When GuelphToday visited professor Amar K. Mohanty in the summer of 2016 at the University of Gueph's Bioproducts Discovery and Development Centre, he told us about his ground-breaking research with biocarbon materials.
At the time, Mohanty and his research team were developing a biodegradable alternative to plastic for producing compostable coffee pods.
The Purpod 100 technology allowed coffee manufacturers to redirect as many as 15 billion single-use plastic coffee pods away from landfill each year and earned Mohanty and his team the 2016 LAAIR Innovation of the Year Award at the University of Guelph.
Two weeks ago, on Dec 4, Ford announced they are using the same patented technology to make headlamp housings and are considering using it to make other eco-friendly, fuel-efficient parts for their vehicles.
“Remember this is not biodegradable,” said Mohanty. “It is durable. It is “bio-best’. People often get confused about that. The coffee pod is biodegradable, but we don’t want the automotive parts to be biodegradable.”

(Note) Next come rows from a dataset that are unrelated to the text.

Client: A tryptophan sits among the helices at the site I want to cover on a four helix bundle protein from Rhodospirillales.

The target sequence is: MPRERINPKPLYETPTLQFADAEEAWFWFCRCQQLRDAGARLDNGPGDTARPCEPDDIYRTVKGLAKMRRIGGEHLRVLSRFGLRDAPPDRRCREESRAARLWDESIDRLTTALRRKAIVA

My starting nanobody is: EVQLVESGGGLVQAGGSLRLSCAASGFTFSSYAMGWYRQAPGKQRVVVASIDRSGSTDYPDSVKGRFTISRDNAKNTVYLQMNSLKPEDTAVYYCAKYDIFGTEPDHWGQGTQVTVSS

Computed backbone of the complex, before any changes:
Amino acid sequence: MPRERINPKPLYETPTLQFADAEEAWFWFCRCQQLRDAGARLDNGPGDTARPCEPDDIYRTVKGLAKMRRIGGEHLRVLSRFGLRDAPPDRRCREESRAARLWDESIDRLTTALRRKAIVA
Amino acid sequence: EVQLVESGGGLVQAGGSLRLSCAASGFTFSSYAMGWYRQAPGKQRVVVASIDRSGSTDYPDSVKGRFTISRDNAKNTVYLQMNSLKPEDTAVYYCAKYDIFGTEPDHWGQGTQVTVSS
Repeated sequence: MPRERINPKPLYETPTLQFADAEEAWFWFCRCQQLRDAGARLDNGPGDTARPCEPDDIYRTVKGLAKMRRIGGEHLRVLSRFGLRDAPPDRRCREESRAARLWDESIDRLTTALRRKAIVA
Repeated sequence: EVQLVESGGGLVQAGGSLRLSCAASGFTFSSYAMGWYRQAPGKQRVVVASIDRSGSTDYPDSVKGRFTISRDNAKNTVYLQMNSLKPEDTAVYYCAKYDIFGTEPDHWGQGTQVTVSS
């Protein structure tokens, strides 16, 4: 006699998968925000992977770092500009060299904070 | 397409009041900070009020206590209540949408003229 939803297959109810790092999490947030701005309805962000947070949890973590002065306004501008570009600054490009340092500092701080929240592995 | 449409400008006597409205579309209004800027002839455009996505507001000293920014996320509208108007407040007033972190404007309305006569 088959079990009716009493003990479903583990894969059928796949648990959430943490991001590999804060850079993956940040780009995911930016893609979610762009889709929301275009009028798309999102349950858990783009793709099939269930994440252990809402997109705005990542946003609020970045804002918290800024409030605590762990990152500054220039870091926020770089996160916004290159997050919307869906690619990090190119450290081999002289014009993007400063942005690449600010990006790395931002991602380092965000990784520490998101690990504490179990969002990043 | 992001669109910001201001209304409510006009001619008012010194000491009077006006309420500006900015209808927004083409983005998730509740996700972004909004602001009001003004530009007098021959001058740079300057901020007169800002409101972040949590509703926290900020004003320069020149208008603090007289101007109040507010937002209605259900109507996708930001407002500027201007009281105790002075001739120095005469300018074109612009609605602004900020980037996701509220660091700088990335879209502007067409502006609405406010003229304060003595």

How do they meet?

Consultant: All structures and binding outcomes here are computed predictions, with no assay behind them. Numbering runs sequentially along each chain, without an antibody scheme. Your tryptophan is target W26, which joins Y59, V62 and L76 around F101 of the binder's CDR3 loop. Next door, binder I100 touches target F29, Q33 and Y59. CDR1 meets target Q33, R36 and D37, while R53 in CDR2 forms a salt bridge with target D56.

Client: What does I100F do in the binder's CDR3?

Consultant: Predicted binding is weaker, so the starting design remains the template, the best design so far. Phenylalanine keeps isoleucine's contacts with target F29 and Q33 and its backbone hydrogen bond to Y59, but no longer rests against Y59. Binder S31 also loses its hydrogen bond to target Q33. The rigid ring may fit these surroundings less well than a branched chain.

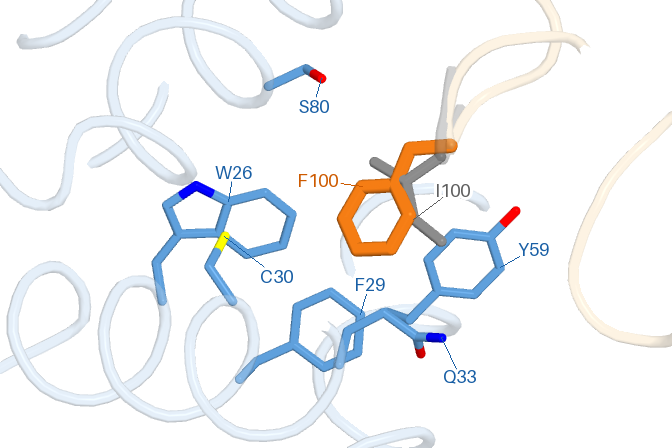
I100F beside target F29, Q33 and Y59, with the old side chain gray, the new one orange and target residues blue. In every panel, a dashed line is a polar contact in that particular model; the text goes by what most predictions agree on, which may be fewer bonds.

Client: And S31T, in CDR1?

The U of G holds as many as five biocarbon technology patents on products and processes developed by Mohanty and his team and they have licensed the technology to Competitive Green Technologies in Leamington.
“They produce black pellets that are sent to an injection moulding company, Varroc Lighting Systems in Michigan, that produces the parts for Ford,” said Mohanty. “This particular material is lower cost and more stable than the existing material they use. Many other parts of the car can use this biocarbon technology.”
One reason the material is cheaper is that it is made from waste, specifically coffee chaff, the discarded skin from coffee beans.
“It is food industry waste and the coffee industry, typically, pays to get rid of it.,” said Mohanty. “Ford decided to go with the coffee chaff because they want to make a supply chain with McDonald’s but my technology can be used with a broad range of waste biomass including coffee chaff, miscanthus, sawdust and other agriculture residues.”
According to Ford, the chaff composite meets manufacturing specifications for headlamp housings and other interior and under-hood components.
“The resulting components will be about 20 per cent lighter and require up to 25 per cent less energy during the moulding process,” said Ford in a Dec 4 press release. “Heat properties of the chaff component are significantly better than the currently used material.”
One of the benefits of biocarbon material is that it can be processed using existing industrial facilities.
“They use injection moulding to make this particular part,” said Mohanty. “They have spent millions of dollars on the injection moulding facilities they have and they don’t want to change it.”
The biocarbon material is mixed with polypropylene as a filler to make the plastic stronger.
“Typically, they use polypropylene and talc,” said Mohanty. “Talc is a mineral filler and it is non-renewable. The material we are using is renewable. It is produced every year and becomes waste.”
It is as strong or stronger than the talc composite plastic and a lot lighter.
“Talc is a very dense material,” he said. “The automotive industry needs lighter parts to improve fuel efficiency. In this particular part it is about 20 per cent lighter.”
It also allows them to eliminate the use of a petroleum-based colourant called carbon black.
“Many parts inside a car are black in colour,” said Mohanty. “When they use polypropylene and talc they get a whitish-brown colour and they have to add the colourant to make it black. Carbon black is not very eco-friendly so, they want to phase it out as much as possible. This material provides more stiffness and the blessing in disguise is that it is already black so, we don’t need any carbon black.”
Mohanty has been researching biocarbons for about eight years.
“I started this work four years back and we passed through a lot of testing with more intensive work done in the past two years,” he said. “The process is called pyrolysis, which means we burn the waste biomass in absence of oxygen somewhere in the area of 500 C to 700 C or higher. We convert it to a powder we called biocarbon.”
That is as much about new eco-friendly material and the patented process he was willing to share.
“There is not only polypropylene and biocarbon,” he said. “There are other things mixed with it to make it a very strong material. There are additives and chemicals and the formula is patented by the university.”
As pressure to reduce waste and greenhouse gas emissions grows so do the potential applications for using biocarbon products.
“There are more than 40,000 different parts in a car,” said Mohanty. “They have nylon and several plastics but now this biocarbon technology is more attractive to the automotive industry. The lighter weight improves fuel efficiency and reducing the amounts of plastics also helps in reducing greenhouse gas.
"We have patents for making other plastic materials using biocarbon compounds. This is just one of the patents”